229P - Dalpiciclib plus fulvestrant in HR+/HER2− advanced breast cancer (ABC): Updated analysis from the phase III DAWNA-1 trial

Background

The randomized, double-blind, phase III DAWNA-1 trial previously showed that the addition of dalpiciclib (SHR6390), a novel cyclin-dependent kinase 4/6 inhibitor, to fulvestrant significantly improved progression-free survival (PFS) in patients with pretreated HR+/HER2− ABC (Nature Medicine 2021). Here we present an updated analysis after >1 year of additional follow-up.

Methods

Patients with HR+/HER2− locally advanced or metastatic BC who had relapsed or progressed after previous endocrine therapy were randomized 2:1 to receive dalpiciclib (150 mg po qd, d1-21, q4w) or placebo with fulvestrant (500 mg im, cycle 1 d1, d15, then d1 q4w). The data cutoff date was Mar. 25, 2022.

Results

The median follow-up was 25.2 mo in the dalpiciclib group (n=241) and 24.5 mo in the placebo group (n=120). Dalpiciclib + fulvestrant prolonged investigator-assessed PFS vs placebo + fulvestrant (median, 16.6 mo [95% CI 15.2-18.6] vs 7.2 mo [95% CI 5.6-9.2]; hazard ratio [HR], 0.50 [95% CI 0.39-0.65]; 1-sided p <0.0001). The PFS benefit with dalpiciclib was consistent in postmenopausal women (HR 0.44 [95% CI 0.31-0.62]) and pre- or perimenopausal women (HR 0.55 [95% CI 0.37-0.82]). 86 (35.7%) patients in the dalpiciclib group and 28 (23.3%) in the placebo group achieved an objective response per investigator; the median duration of response was 20.8 mo (95% CI 17.2-not reached [NR]) and 10.2 mo (95% CI 7.3-21.7), respectively. Benefit beyond initial study treatment was also shown for dalpiciclib over placebo based on time to first subsequent chemotherapy (median, 24.0 mo [95% CI 20.2-NR] vs 11.8 mo [95% CI 9.0-14.5]; HR, 0.61 [95% CI 0.46-0.82]; 1-sided p=0.0005). Overall survival data were not mature with 82 (22.7%) deaths recorded. Treatment discontinuation due to adverse events (AEs) was reported for 2.9% of patients with dalpiciclib + fulvestrant and 4.2% with placebo + fulvestrant; serious AEs were reported for 8.8% and 9.2%, respectively.

Conclusions

The addition of dalpiciclib to fulvestrant continued to demonstrate PFS benefits with no new safety signals identified after prolonged follow-up, further supporting this regimen as a new option for pretreated HR+/HER2− ABC.

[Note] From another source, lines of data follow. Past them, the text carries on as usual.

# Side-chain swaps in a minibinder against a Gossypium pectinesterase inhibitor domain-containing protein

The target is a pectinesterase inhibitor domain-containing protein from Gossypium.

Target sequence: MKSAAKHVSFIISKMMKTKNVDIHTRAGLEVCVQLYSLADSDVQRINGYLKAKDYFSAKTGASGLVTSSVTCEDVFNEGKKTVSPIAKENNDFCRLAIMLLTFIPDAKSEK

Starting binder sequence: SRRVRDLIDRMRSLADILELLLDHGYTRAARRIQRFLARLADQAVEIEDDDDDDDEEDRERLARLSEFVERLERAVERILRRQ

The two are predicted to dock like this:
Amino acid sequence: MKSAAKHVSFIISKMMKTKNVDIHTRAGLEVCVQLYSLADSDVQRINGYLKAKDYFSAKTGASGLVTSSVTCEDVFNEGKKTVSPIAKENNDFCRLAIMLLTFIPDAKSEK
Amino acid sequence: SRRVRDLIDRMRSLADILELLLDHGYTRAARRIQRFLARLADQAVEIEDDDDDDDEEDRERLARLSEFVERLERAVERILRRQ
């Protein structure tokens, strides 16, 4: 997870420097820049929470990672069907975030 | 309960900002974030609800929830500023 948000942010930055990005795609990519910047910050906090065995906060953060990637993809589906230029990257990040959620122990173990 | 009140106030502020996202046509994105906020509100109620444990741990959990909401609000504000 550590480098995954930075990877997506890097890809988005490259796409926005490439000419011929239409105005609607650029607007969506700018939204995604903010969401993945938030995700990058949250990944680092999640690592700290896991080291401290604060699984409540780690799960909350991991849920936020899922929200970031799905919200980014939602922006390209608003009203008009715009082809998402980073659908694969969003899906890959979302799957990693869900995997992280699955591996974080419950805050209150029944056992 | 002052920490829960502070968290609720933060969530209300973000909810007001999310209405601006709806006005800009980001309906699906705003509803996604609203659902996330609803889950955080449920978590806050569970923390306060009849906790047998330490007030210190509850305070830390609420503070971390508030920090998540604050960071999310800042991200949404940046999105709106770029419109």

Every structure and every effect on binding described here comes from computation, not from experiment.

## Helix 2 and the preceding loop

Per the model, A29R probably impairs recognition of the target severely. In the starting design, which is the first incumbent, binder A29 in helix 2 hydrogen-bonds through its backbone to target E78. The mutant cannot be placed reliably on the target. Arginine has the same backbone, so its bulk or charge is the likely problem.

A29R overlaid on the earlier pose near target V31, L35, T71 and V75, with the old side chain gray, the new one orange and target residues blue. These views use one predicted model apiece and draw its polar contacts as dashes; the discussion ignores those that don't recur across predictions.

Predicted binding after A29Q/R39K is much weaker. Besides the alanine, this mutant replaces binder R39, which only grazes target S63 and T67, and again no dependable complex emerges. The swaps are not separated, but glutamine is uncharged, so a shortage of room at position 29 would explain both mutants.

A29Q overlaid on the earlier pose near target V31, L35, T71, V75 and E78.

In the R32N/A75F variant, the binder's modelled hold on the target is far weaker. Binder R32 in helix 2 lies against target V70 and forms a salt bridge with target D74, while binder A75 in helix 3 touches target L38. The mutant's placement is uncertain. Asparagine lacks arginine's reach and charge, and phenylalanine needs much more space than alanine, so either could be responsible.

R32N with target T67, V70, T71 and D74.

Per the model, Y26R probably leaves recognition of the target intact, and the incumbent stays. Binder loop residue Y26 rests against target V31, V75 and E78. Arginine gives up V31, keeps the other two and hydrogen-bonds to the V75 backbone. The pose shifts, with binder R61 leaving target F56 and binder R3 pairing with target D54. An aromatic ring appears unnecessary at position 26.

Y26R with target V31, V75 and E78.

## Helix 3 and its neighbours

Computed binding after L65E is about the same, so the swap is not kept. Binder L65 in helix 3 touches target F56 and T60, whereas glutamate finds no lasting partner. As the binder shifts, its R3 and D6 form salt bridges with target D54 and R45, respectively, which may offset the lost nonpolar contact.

Clinical trial identification

NCT03927456.

Editorial acknowledgement

Medical writing support was provided by Xiuzhi Wu, PhD (Jiangsu Hengrui Pharmaceuticals).

Legal entity responsible for the study

Jiangsu Hengrui Pharmaceuticals Co., Ltd.

Funding

Jiangsu Hengrui Pharmaceuticals Co., Ltd.

Disclosure

Z. Tong: Financial Interests, Personal, Research Grant: Jiangsu Hengrui Pharmaceuticals, Novartis, Bio-Thera, Eli Lilly, Company. X. Yan: Financial Interests, Personal, Research Grant: Jiangsu Hengrui Pharmaceuticals. G. Xu, F. Wu, B. Xia: Financial Interests, Personal, Full or part-time Employment: Jiangsu Hengrui Pharmaceuticals. B. Xu: Financial Interests, Personal, Advisory Role: Novartis, Roche; Financial Interests, Personal, Invited Speaker: AstraZeneca, Pfizer, Roche, Eisai; Financial Interests, Personal, Research Grant: Jiangsu Hengrui Pharmaceuticals. All other authors have declared no conflicts of interest.